Nev. Rev. Stat. § 38.259
1. If an action is submitted to arbitration in accordance with the provisions of NRS 38.249 to 38.259, inclusive, the arbitrator or panel of arbitrators shall, in addition to any other written findings of fact or conclusions of law, make written findings in accordance with this subsection concerning each cause of action. The written findings must be in substantially the following form, with “panel of arbitrators” being substituted for “arbitrator” when appropriate:
Based upon the evidence presented at the arbitration hearing concerning the cause of action for ................, the arbitrator finds in favor of ................(name of the party) and ................(“awards damages in the amount of $................” or “does not award any damages on that cause of action”).
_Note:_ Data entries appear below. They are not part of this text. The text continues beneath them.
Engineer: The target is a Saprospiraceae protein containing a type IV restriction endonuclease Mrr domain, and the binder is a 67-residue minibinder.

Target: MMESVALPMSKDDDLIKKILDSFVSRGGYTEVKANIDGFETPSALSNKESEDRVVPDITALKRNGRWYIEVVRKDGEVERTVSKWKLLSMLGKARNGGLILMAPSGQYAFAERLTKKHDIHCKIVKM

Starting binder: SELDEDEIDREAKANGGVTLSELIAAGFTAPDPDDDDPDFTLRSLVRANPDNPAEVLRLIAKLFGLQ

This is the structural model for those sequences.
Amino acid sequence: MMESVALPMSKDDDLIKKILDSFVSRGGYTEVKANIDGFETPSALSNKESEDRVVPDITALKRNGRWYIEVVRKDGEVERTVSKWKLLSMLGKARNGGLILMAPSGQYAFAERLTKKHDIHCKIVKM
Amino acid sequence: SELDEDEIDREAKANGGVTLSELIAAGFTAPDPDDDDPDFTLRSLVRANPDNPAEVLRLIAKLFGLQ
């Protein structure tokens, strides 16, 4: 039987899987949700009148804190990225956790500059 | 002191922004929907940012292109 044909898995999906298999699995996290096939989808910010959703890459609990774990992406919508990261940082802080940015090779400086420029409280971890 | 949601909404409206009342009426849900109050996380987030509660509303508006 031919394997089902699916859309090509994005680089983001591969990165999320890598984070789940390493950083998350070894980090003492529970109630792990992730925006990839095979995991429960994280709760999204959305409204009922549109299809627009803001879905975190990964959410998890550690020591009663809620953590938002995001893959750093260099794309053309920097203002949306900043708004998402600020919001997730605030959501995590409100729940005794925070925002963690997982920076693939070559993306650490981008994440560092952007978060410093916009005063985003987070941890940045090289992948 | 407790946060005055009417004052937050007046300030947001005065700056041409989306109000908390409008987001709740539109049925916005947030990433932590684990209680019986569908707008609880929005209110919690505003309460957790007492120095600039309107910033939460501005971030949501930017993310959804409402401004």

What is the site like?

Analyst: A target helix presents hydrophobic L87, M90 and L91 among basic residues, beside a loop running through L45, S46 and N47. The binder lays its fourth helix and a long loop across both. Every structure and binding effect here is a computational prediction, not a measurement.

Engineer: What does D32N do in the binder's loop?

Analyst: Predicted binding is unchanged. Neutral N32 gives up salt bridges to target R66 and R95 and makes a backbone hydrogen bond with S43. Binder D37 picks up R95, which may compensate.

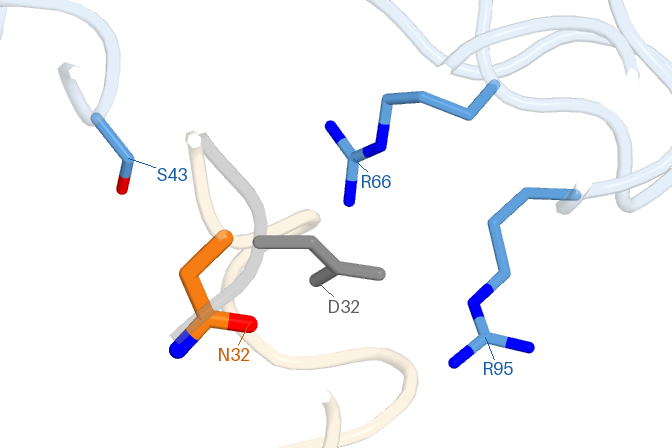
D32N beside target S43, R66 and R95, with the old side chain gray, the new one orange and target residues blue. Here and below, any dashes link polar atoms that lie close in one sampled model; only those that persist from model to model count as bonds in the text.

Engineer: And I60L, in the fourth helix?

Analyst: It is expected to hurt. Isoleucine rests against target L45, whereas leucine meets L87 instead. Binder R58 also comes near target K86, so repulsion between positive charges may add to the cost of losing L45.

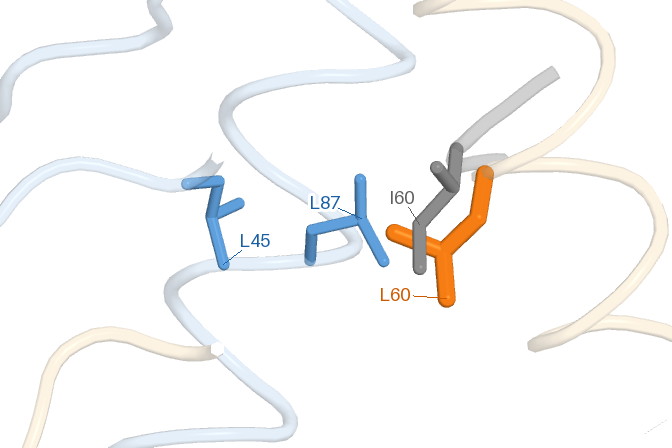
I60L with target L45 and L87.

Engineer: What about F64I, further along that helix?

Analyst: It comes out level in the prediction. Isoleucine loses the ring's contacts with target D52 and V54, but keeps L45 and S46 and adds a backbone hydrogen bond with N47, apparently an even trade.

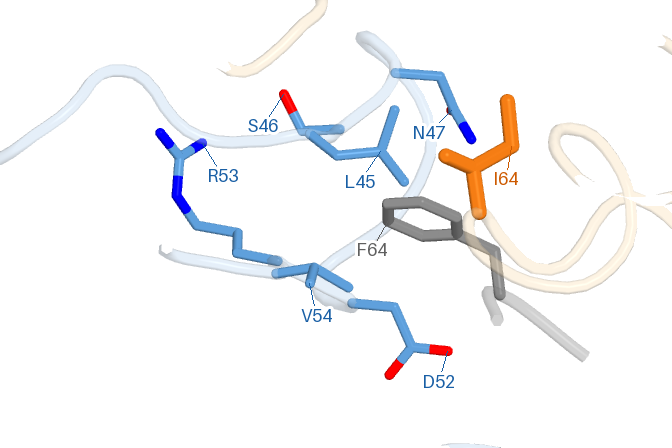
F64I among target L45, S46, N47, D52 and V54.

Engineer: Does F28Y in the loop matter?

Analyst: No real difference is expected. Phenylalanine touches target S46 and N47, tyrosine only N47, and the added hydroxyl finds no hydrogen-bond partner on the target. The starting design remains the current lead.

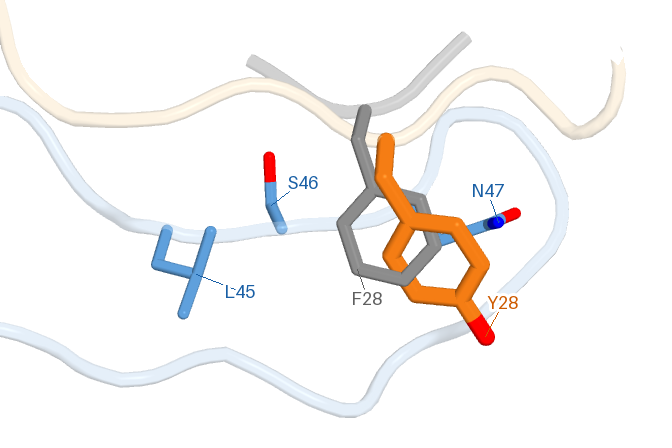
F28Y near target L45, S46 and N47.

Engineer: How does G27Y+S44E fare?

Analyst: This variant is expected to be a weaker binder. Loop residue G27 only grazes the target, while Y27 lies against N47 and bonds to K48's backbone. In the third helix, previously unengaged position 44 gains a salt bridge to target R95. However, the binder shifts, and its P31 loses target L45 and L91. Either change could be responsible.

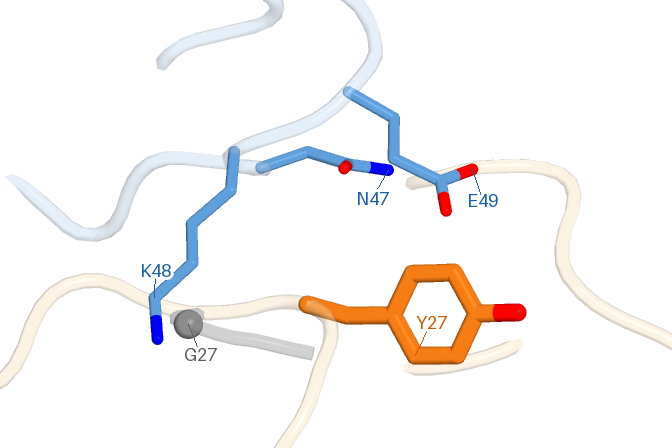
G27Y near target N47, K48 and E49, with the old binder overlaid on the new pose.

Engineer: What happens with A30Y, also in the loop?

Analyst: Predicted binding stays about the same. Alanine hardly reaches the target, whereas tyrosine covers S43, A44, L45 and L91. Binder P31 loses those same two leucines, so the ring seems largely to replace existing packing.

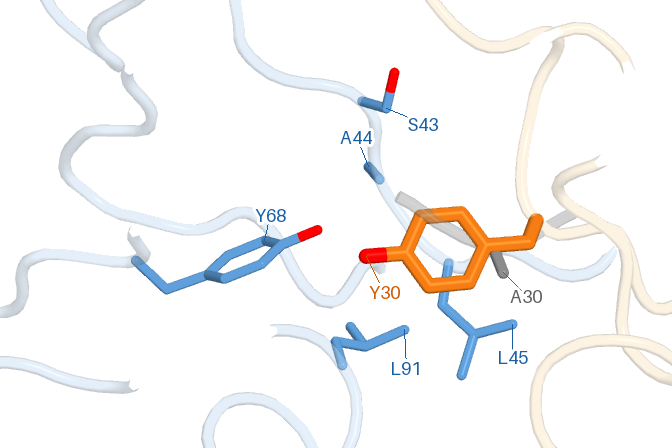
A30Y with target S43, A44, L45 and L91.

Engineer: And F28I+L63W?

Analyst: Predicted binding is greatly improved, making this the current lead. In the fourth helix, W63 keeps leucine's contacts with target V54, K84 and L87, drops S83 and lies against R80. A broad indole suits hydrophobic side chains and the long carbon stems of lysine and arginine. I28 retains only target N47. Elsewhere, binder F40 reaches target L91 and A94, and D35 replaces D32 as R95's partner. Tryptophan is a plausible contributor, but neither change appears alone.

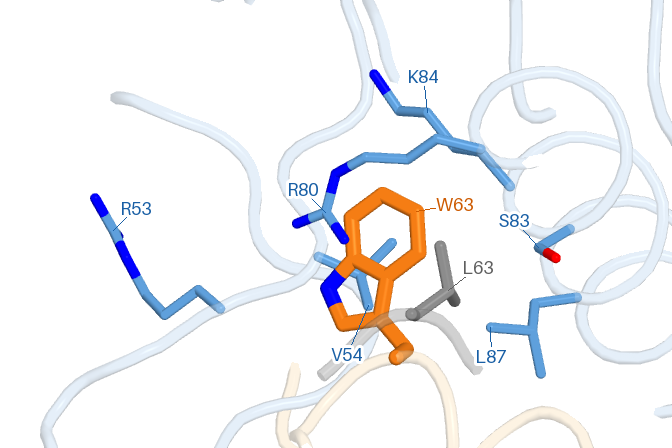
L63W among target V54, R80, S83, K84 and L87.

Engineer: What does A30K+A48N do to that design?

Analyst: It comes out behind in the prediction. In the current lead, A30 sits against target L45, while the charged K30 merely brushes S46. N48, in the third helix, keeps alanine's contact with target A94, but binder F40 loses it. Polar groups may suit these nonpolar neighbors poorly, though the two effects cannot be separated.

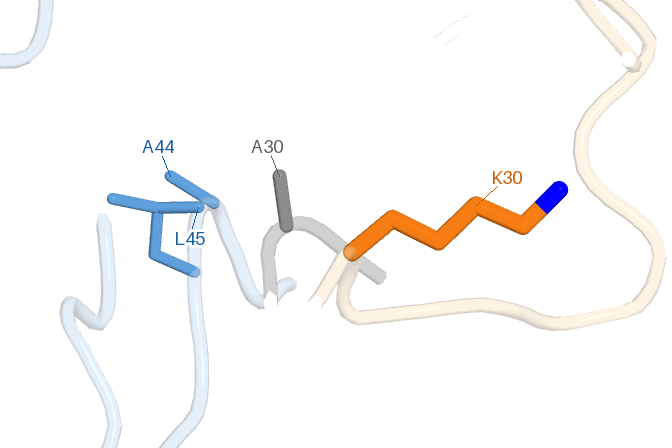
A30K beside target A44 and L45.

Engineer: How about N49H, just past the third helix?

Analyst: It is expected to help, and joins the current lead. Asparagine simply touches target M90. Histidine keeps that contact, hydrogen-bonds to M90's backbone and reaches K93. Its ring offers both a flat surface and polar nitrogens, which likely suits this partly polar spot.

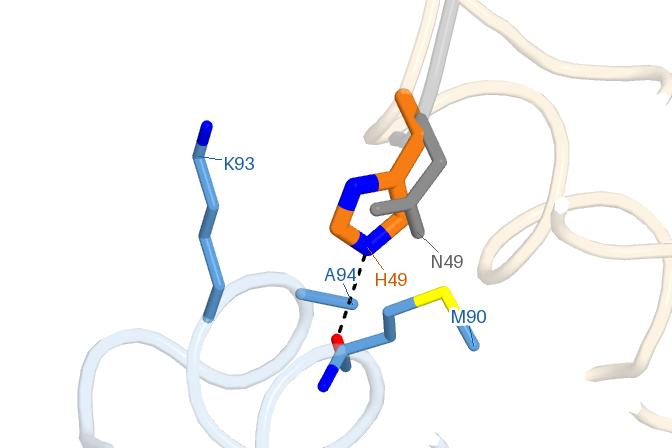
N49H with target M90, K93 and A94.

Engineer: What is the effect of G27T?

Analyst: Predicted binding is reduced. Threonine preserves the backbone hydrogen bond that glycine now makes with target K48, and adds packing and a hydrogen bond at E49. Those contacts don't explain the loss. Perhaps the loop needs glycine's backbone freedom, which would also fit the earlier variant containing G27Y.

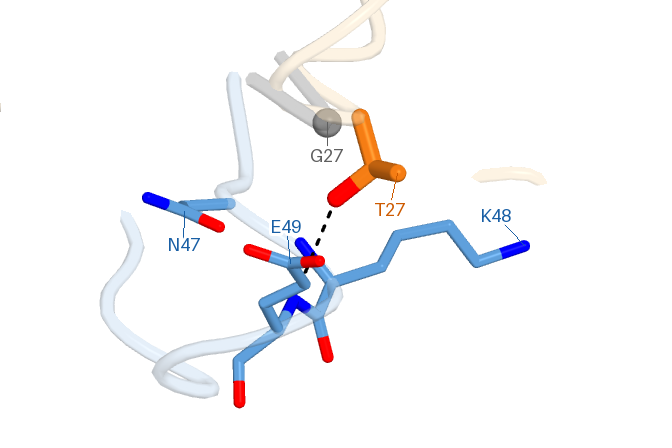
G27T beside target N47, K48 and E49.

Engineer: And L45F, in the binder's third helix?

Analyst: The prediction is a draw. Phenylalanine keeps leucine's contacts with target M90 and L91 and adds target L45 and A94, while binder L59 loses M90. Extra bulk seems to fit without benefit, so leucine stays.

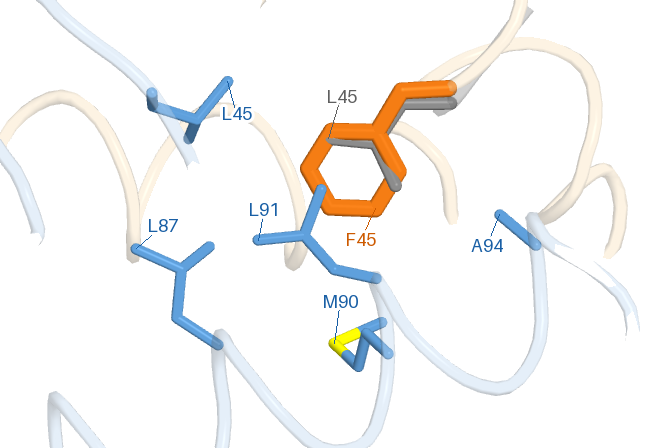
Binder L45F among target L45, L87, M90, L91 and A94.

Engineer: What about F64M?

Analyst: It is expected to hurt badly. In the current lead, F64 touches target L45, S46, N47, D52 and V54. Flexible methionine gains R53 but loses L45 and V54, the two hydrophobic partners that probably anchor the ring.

2. If an action is submitted to arbitration in accordance with the provisions of NRS 38.249 to 38.259, inclusive, and, after arbitration, a party requests a trial anew before a jury:
(b) The court shall give the following instruction to the jury concerning the action, substituting “panel of arbitrators” for “arbitrator” when appropriate:
During the course of this trial, certain evidence was admitted concerning the findings of an arbitrator. On the cause of action for ................, the arbitrator found in favor of ................(name of the party) and ................(“awarded damages in the amount of $................” or “did not award any damages on that cause of action”). The findings of the arbitrator may be given the same weight as other evidence or may be disregarded. However, you must not give those findings undue weight because they were made by an arbitrator, and you must not use the findings of the arbitrator as a substitute for your independent judgment. You must weigh all the evidence that was presented at trial and arrive at a conclusion based upon your own determination of the cause of action.